Pointe-Comeau, (which will also likely to be renamed) will be transferred to Sorel-Tracy, but it would not surprise me if it eventually went to Ontario where older V-S tugs are very useful. They do not have to deal with very large ships, their agility is needed in tight quarters, and working in fresh water will extend their lives almost indefinitely.

In other Océan news, the former Océan Hercule put in to Halifax Sunday, April 29. Sold last year to West Indies Petroleum Ltd and flying the Jamaican flag as Hercule, the veteran tug spent the winter in its old home port of Sorel-Tracy before heading south.

Built in 1976 by A.M.Liaaen in Aalesund, Norway as Stril Pilot the 4400 bhp tug carried the names Spirit Sky from 1981, Ierland from 1985, Ierlandia from 1989 until acquired in 1995 by Remorquage et Sauvetage McAllister of Montreal. Renamed Charles-Antoine it was taken up by Océan in 1997 when they acquired the McAllister assets and renamed it Océan Hercule. An ice strengthened tug with 63 tonne bollard pull it has twin screws in nozzles and is powered by two turbocharged V-12 Alcos downrated to 4400 bhp and a 200 bhp bow thruster.

 On  the slip at Industrie Océan, Ile-aux-Coudres, Océan Hercule shows off its finely moulded deep hull and twin controllable pitch screws.

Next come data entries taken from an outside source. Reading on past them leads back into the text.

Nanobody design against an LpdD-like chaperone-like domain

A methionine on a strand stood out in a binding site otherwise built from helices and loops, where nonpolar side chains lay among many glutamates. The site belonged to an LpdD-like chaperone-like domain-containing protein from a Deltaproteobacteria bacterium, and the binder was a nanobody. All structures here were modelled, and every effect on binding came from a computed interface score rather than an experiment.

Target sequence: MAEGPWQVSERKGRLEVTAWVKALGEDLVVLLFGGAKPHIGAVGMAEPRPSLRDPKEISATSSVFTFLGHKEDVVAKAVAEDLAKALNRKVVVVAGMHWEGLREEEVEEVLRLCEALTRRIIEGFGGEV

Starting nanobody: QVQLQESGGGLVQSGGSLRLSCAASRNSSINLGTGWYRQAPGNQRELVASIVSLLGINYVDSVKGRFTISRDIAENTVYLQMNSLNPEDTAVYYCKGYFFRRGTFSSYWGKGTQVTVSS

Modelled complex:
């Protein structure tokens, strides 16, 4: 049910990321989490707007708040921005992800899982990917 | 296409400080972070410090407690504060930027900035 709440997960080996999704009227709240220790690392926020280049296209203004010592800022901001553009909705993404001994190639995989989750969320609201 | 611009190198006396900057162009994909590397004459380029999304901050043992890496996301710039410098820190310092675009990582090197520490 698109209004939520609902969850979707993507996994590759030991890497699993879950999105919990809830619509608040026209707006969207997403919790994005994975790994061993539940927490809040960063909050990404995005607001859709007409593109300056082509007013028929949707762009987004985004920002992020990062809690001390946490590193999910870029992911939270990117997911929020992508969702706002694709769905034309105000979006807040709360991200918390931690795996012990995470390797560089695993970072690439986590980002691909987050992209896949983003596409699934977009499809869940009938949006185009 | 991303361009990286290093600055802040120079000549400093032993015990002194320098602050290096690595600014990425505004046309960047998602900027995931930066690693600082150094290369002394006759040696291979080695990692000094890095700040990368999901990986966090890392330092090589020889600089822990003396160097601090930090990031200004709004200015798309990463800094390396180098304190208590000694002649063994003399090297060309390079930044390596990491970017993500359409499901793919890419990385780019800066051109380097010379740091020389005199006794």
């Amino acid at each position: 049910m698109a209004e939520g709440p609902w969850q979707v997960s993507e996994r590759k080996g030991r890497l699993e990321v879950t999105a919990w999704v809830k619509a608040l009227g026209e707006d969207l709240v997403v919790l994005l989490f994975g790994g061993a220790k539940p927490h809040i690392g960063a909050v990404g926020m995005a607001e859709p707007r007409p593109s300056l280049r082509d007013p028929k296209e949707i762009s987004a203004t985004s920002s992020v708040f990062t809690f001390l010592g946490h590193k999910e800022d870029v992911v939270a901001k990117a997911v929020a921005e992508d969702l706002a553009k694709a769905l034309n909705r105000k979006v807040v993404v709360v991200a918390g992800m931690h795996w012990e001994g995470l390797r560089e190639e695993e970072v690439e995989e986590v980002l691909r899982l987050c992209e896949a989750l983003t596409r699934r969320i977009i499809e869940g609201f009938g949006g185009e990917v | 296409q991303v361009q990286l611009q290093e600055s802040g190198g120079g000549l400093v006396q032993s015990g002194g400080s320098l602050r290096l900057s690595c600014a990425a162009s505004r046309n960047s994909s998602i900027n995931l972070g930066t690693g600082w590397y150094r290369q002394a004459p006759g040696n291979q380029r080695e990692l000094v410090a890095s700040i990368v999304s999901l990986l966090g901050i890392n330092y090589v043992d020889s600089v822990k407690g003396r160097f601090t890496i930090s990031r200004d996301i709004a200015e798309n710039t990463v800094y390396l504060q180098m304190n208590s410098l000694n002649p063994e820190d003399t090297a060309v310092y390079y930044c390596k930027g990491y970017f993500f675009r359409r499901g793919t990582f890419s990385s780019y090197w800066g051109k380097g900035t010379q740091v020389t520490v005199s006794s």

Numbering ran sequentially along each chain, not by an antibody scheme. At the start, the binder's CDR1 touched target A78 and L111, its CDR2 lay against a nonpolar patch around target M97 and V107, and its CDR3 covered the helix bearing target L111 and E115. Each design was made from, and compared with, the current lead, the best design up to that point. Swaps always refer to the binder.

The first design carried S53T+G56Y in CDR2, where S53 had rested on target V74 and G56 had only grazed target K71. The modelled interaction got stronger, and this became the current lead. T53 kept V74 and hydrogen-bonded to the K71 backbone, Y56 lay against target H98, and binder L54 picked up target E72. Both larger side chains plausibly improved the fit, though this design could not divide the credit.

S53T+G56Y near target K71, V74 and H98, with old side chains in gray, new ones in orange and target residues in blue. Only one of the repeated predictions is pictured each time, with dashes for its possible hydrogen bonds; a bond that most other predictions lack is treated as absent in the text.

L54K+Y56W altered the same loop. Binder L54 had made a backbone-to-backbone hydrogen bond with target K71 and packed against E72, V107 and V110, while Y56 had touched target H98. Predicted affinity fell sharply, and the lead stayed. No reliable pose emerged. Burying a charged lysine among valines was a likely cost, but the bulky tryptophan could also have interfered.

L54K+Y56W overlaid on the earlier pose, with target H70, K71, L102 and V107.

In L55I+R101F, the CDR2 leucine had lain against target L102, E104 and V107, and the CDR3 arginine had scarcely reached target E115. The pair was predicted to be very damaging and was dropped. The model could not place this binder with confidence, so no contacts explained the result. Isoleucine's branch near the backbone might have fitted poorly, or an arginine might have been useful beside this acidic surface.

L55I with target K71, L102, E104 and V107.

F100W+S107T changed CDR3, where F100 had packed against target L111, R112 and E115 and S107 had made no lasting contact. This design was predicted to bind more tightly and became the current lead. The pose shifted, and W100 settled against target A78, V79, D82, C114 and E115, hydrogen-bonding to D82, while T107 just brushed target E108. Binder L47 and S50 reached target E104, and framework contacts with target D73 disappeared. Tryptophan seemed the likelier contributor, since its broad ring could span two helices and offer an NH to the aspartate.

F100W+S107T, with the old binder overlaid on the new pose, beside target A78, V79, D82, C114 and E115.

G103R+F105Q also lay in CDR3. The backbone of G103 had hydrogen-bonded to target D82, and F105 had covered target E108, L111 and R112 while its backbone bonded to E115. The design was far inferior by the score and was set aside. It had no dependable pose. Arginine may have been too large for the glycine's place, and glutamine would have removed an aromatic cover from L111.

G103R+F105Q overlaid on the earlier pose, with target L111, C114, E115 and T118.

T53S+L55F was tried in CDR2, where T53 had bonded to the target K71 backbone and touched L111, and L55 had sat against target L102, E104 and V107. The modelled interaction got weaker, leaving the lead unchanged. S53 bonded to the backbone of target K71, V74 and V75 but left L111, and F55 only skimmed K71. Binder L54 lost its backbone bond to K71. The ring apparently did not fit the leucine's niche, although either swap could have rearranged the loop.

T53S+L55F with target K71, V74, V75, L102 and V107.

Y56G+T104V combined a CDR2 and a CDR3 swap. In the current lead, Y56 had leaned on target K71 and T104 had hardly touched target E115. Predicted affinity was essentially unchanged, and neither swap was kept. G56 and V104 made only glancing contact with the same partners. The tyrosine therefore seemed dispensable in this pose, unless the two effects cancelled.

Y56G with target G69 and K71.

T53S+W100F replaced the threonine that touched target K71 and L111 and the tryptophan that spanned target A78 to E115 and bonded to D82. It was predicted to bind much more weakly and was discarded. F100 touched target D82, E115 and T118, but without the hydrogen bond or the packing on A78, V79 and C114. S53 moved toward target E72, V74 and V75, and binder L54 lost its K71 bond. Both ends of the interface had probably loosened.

 A tired looking Hercule slowly made its way into Halifax this afternoon.

The tug's hastily painted-over former name has already been partly washed away.

The crew was able to minimize the amount of new paint used to modify its previous port of registry from Montreal to Montego Bay. Note the heavy reinforcing on the stern for anchor handling.

 Charles-Antoine, as it was then, arrived in Halifax for the first time July 25, 1995 on one engine. After repairs it sailed again July 26, towing the barge Marmac 15 with lifting frames to raise the barge Irving Whale. (The lift operation was cancelled that year and the Irving Whale was raised in 1996 - it is currently tied up in Halifax as Atlantic Sea Lion.) 

After a couple of days in port taking stores (including lube oil I suspect) and making some unseen adjustments, Hercule sailed May 3 giving Freeport, Bahamas as the next port of call.